DiscussãoEstes 2 casos clínicos ilustram a exequibilidade da ablação por radiofrequência para tratamento da HTA resistente e a importância da equipa multidisciplinar na abordagem desta nova terapêutica percutânea. Os doentes foram avaliados previamente na consulta de Nefrologia, sendo aplicados critérios clínicos e anatómicos para seleção dos doentes para este tratamento.
Os critérios clínicos foram o diagnóstico de HTA resistente, definida como PA sistólica ≥ 160mmHg, em ≥ 2 medições na consulta, sob terapêutica com ≥ 4 fármacos anti-hipertensores, (incluindo um diurético) e a exclusão de causas secundárias de HTA. Os critérios anatómicos definidos foram o diâmetro ≥ 4mm, o comprimento mínimo das artérias renais ≥ 20mm, a ausência de variações anatómicas, (tortuosidade extrema, estenoses) e/ou intervenção prévia das artérias renais. A anatomia renal deverá ser previamente documentada por angiografia (por tomografia computorizada, ressonância magnética ou cateterismo).
Vários registos e ensaios clínicos têm vindo a demonstrar a eficácia e segurança desta técnica. Num estudo aleatorizado e multicêntrico que envolveu 106 doentes com HTA resistente (Symplicity HTN-2), verificou-se uma descida de 32mmHg na TA sistólica e de 12mmHg na TA diastólica aos 6 meses no grupo submetido a ablação5. No Symplicity-HTN 2, os doentes teriam critérios de inclusão se estivessem previamente medicados com ≥ 3 fármacos anti-hipertensores (incluindo um diurético) e a redução verificada nos valores tensionais foi obtida com manutenção, por protocolo, da medicação anti-hipertensora prévia. No entanto, a população incluída no estudo estava medicada, em média, com 5,3 fármacos. Assim, nesta experiência inicial optamos por incluir doentes com ≥ 4 fármacos anti-hipertensores e nos 2 casos aqui relatados, optou-se por interromper o beta-bloqueante após o procedimento. Tratando-se de uma experiência inicial, o motivo esteve relacionado com precaução em relação a um eventual efeito aditivo da medicação e do procedimento de ablação da atividade simpática, cujo potencial efeito nas vias aferentes poderia conduzir de alguma forma a uma redução do tónus simpático sistémico dos doentes.

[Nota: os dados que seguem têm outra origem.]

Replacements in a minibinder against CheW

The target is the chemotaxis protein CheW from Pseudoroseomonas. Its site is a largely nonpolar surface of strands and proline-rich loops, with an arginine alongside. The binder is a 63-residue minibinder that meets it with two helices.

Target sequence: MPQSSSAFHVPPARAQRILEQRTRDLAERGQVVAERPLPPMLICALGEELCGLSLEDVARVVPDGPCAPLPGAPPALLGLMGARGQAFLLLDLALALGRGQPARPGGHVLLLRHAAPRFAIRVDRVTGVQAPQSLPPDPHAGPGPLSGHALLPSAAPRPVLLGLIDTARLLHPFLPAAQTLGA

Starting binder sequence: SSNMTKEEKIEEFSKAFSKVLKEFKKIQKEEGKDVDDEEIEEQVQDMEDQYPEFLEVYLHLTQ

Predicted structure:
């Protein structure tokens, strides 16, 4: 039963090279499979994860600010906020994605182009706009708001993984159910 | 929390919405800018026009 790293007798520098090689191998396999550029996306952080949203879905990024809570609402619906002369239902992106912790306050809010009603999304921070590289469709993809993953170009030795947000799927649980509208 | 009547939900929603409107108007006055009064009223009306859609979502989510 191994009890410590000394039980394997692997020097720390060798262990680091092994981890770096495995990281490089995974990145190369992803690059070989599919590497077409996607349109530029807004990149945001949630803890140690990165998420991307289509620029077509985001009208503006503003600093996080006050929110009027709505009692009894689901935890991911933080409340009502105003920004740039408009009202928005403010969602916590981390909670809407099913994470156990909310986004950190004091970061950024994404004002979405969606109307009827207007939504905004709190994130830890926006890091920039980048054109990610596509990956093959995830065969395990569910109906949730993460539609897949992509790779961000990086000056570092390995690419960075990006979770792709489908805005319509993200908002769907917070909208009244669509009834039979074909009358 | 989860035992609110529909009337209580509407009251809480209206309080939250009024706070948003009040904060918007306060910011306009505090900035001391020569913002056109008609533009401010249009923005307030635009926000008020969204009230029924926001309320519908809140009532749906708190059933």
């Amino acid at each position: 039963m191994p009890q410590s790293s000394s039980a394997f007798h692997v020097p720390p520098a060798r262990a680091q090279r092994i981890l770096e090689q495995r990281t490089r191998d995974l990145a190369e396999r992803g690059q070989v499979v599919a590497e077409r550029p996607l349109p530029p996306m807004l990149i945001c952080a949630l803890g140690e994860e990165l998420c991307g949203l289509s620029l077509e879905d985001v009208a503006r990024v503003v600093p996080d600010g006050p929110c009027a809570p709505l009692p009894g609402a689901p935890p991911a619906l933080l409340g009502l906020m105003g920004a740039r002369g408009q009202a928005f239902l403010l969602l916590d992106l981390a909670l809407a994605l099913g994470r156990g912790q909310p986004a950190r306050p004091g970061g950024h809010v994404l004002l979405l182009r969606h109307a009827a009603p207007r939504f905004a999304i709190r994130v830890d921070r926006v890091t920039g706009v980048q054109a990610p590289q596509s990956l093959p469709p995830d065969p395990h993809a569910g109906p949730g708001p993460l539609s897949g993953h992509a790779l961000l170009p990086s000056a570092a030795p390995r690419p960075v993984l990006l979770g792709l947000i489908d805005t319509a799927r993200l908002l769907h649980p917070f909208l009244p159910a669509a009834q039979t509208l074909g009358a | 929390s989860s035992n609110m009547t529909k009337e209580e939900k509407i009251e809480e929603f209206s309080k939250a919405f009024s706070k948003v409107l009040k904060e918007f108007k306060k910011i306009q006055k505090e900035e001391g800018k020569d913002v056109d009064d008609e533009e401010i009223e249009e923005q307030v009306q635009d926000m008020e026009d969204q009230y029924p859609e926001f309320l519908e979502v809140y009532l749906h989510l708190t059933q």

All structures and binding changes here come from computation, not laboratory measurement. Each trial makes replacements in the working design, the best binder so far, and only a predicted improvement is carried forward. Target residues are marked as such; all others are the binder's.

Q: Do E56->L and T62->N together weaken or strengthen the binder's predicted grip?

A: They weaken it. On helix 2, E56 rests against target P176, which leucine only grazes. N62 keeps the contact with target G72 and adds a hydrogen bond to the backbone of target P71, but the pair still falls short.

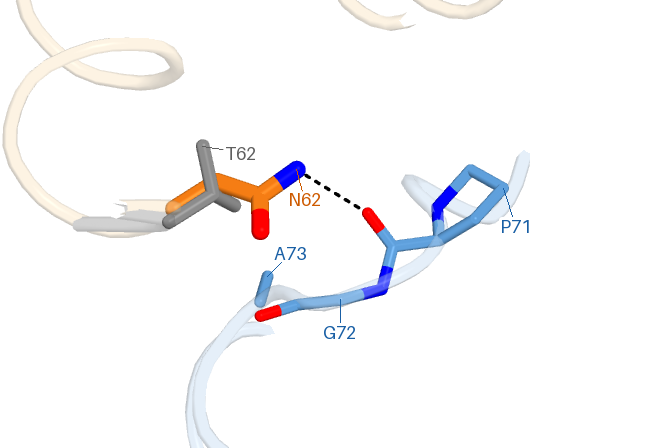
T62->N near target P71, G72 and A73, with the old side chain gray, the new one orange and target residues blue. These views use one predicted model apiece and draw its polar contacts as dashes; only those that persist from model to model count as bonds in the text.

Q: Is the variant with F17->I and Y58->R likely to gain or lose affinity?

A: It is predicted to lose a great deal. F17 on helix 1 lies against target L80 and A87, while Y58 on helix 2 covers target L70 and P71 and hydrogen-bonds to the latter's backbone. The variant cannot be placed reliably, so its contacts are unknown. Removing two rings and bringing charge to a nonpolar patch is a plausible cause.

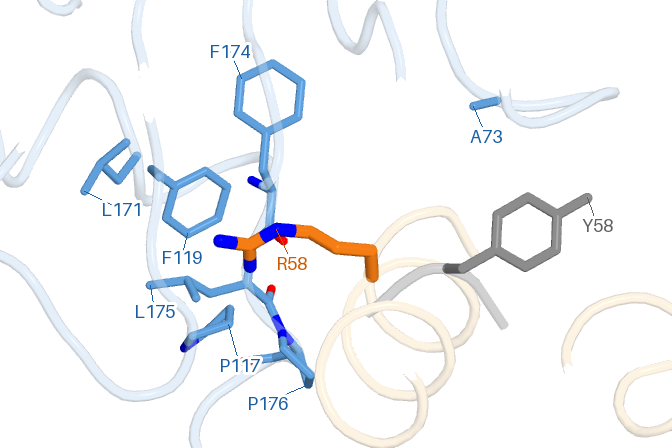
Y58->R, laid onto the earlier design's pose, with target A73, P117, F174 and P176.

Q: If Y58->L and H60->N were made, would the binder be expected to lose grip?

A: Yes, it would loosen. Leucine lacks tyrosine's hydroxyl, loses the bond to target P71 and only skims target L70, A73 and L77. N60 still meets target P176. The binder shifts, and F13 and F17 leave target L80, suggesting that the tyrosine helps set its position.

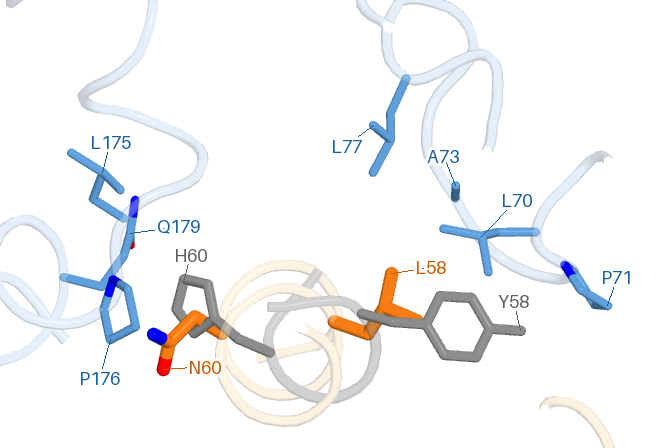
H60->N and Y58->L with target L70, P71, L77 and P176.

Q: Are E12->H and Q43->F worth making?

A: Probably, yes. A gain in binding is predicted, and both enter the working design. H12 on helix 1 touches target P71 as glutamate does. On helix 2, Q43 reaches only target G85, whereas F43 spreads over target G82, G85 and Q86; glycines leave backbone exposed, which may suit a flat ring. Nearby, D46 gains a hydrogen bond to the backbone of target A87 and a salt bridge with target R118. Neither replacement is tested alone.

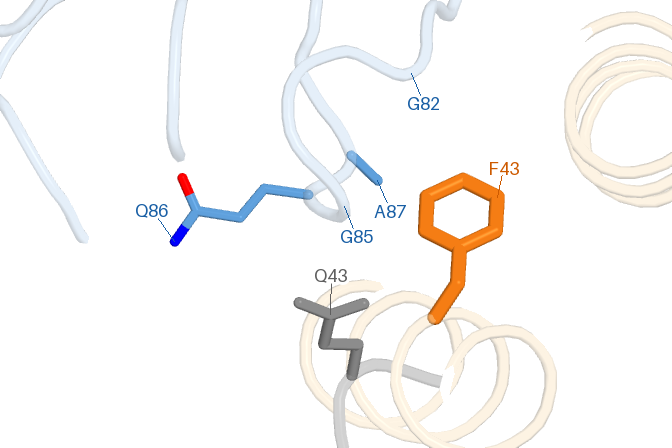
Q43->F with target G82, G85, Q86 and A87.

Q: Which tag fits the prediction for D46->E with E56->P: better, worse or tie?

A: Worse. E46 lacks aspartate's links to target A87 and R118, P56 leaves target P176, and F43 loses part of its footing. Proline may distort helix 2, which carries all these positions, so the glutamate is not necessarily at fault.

A eficácia desta técnica está relacionada com a redução da atividade simpática aferente e eferente, que tem um importante papel na fisiopatologia da hipertensão arterial. A enervação eferente renal aumenta a produção de renina e consequente ativação do eixo renina-angiotensina-aldosterona, para a retenção de sódio e diminuição do fluxo sanguíneo renal. Por outro lado, a enervação aferente aumenta o drive simpático central, que, por sua vez, poderá estar implicado na fisiopatologia de outras entidades clínicas, nomeadamente na resistência à insulina9, na hipertrofia ventricular esquerda, na insuficiência cardíaca e na apneia do sono10. Estas patologias poderão ser minoradas ou melhoradas pela ablação das artérias renais, ampliando o benefício proporcionado pelo controlo dos níveis tensionais e alargando o leque de potenciais aplicações futuras desta técnica.
ConclusõesEstes 2 casos clínicos servem para ilustrar a exequibilidade e marcam o início da aplicação em Portugal a 25 de julho de 2011 de uma nova técnica de Cardiologia de Intervenção para tratamento de doentes com hipertensão arterial resistente. Esta técnica baseia-se na ablação da atividade simpática renal por radiofrequência, tendo-se mostrado bastante promissora em ensaios clínicos multicêntricos recentemente publicados.
Conflito de interessesOs autores declaram não haver conflito de interesses.